The registry entry is in
packages/formula/src/compatibility.ts:
entry(
"statistical:sumifs-basic",
"statistical",
'=SUMIFS(C1:C4,A1:A4,">0",B1:B4,"x")',
"implemented-wasm-production",
)
That status means this fixture is treated as a production WASM-compatible
formula fixture by the repository metadata. Future SUMIFS behavior should add
new fixture ids rather than stretching this one beyond what it proves.
Run the focused verifier path:
pnpm exec vitest run packages/formula/src/__tests__/fixture-harness.test.ts packages/core/src/__tests__/formula-runtime-correctness.test.ts --reporter=dot
Run the generated coverage gate that checks fixture registry alignment:
pnpm calculation:semantics:check
Latest local result while adding this note:
Test Files 2 passed (2)
Tests 9 passed (9)
The fixture harness checks the canonical formula fixtures through the evaluator.

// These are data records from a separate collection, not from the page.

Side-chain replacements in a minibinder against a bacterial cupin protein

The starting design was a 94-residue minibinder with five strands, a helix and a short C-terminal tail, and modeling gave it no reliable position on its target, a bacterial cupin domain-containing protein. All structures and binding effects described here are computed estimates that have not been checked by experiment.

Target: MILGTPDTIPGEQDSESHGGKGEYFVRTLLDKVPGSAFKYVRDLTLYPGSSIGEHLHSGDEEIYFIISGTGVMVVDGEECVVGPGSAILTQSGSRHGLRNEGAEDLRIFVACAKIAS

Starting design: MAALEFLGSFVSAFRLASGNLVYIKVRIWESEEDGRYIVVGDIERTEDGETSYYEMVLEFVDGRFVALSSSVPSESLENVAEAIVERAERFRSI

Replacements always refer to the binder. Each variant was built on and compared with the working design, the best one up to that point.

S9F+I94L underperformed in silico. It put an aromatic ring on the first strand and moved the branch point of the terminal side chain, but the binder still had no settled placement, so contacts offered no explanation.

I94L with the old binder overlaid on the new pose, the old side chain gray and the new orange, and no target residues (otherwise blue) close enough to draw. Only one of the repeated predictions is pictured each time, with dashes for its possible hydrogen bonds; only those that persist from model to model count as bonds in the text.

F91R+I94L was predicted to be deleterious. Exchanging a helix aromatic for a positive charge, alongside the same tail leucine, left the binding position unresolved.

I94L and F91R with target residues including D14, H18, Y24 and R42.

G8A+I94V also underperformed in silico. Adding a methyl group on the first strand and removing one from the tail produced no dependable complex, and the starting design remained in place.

The runtime correctness suite keeps the canonical criteria aggregate fixtures in
engine/oracle parity on the WASM fast path, including
statistical:sumifs-basic.
This fixture does not cover every SUMIFS option or Excel edge case. In
particular, it does not prove:
Those cases should land as separate fixtures with their own expected values and registry entries. That keeps compatibility claims small enough to audit and easy for contributors to extend.
To extend this area, add a new canonical fixture, give it a precise compatibility registry status, and include a focused test path that explains what the fixture does and does not prove. Prefer one evidence-backed behavior per fixture over a large ambiguous compatibility claim.